WORK TO COMPLETE: Read the records beneath this task and copy every line that contains the string "finds".

· · · · ·

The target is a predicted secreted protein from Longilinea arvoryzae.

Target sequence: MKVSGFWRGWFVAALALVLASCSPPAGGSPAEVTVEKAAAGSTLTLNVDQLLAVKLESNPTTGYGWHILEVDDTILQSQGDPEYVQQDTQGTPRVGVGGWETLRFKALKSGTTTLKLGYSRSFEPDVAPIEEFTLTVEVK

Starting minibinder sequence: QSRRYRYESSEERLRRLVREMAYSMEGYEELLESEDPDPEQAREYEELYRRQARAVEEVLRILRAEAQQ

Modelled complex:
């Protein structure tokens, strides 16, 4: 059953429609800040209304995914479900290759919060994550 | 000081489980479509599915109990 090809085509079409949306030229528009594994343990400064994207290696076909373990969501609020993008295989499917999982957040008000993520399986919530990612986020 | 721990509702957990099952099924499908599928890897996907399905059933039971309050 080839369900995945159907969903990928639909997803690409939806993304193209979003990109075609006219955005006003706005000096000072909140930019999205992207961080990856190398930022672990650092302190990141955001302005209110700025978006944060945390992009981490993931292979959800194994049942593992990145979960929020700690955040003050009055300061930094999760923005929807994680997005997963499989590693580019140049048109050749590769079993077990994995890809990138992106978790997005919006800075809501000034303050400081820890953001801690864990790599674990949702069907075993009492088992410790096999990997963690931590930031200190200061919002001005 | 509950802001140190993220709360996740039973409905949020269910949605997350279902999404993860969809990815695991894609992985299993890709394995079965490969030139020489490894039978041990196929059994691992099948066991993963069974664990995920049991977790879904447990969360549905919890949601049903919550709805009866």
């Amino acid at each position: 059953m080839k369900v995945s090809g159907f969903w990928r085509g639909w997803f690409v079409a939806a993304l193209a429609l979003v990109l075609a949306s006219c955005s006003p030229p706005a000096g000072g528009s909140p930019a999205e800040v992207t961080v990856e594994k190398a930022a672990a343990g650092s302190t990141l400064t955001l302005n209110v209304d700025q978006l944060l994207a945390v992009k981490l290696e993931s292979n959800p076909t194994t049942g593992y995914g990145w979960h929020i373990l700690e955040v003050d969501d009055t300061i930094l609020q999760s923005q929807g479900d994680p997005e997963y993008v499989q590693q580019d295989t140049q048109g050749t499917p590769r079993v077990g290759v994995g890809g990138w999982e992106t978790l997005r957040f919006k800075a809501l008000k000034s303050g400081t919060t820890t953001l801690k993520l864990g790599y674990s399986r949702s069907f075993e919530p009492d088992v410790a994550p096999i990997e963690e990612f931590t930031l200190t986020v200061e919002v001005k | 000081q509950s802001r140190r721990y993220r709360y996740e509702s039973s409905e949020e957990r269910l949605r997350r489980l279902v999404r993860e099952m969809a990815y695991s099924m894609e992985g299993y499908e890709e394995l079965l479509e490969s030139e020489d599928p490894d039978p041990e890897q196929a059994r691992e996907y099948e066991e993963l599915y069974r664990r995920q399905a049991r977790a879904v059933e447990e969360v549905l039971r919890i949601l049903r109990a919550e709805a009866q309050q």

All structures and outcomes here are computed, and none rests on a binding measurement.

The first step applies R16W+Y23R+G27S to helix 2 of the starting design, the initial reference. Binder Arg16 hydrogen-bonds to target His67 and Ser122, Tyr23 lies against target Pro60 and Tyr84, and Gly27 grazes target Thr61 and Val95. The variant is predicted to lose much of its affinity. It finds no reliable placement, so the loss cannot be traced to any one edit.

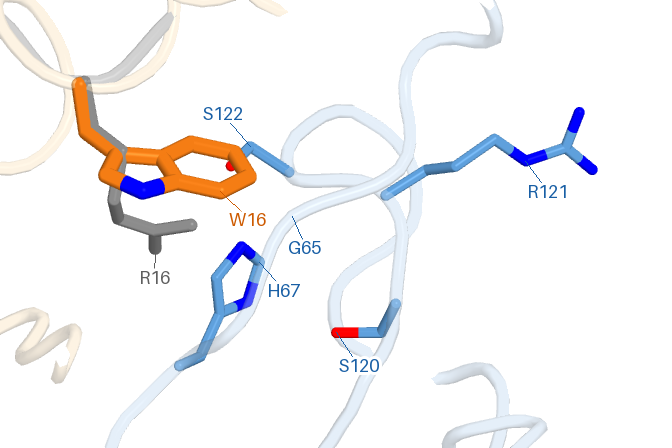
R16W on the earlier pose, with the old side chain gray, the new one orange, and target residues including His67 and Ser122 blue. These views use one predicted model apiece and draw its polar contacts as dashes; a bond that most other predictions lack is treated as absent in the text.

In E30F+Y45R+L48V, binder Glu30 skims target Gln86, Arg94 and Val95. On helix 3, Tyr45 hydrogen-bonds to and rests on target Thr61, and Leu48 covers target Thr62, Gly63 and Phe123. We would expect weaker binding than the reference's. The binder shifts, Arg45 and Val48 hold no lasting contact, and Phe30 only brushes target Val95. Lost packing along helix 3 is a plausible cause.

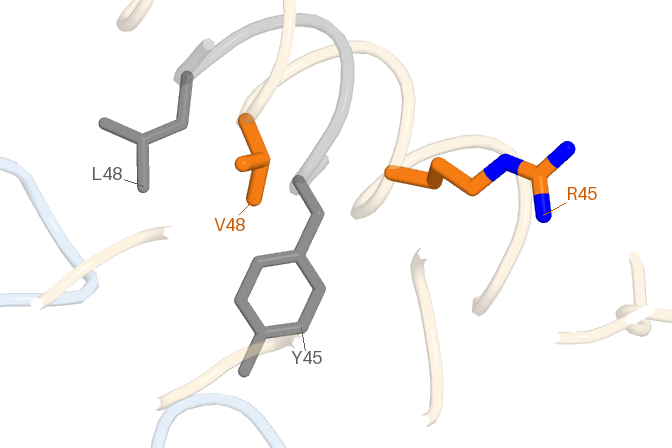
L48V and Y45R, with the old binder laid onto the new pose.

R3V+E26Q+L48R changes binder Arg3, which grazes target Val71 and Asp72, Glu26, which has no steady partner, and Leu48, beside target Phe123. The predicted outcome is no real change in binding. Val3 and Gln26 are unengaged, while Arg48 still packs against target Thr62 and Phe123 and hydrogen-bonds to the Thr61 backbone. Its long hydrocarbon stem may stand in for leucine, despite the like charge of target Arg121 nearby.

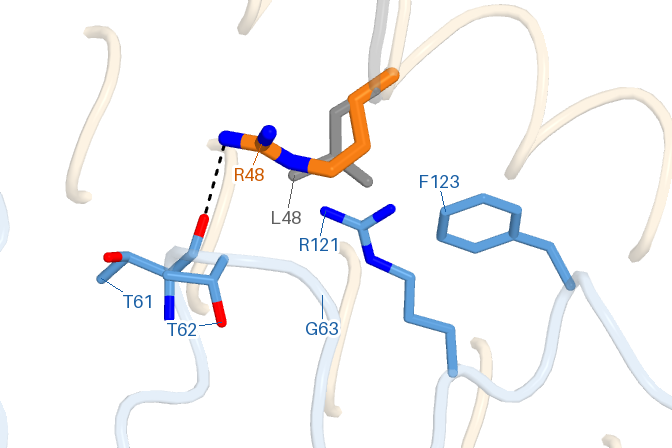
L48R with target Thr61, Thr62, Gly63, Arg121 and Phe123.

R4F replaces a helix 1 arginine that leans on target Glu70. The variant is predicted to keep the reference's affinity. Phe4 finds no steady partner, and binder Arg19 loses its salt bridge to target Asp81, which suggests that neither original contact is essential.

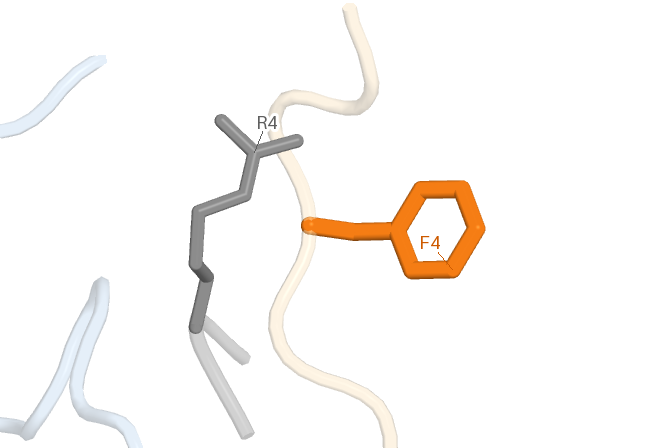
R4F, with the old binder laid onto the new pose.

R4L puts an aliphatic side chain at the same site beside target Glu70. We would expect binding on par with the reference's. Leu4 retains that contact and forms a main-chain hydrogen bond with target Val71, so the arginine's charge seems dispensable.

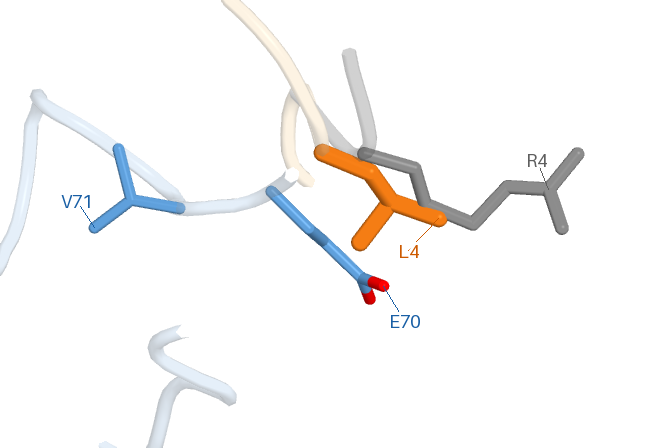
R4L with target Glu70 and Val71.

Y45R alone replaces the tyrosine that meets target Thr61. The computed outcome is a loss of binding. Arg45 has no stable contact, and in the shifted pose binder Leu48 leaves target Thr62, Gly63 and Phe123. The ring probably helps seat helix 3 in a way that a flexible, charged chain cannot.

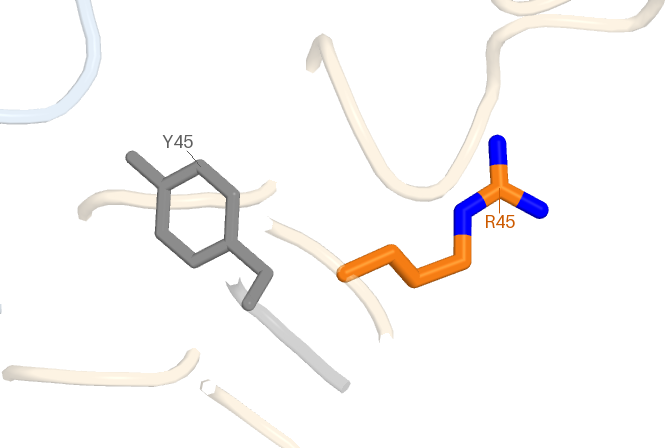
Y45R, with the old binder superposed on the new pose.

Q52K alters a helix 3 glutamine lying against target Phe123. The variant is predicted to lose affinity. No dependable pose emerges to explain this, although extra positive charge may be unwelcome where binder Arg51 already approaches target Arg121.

· · · · ·

REPLY:
The first step applies R16W+Y23R+G27S to helix 2 of the starting design, the initial reference. Binder Arg16 hydrogen-bonds to target His67 and Ser122, Tyr23 lies against target Pro60 and Tyr84, and Gly27 grazes target Thr61 and Val95. The variant is predicted to lose much of its affinity. It finds no reliable placement, so the loss cannot be traced to any one edit.
R4F replaces a helix 1 arginine that leans on target Glu70. The variant is predicted to keep the reference's affinity. Phe4 finds no steady partner, and binder Arg19 loses its salt bridge to target Asp81, which suggests that neither original contact is essential.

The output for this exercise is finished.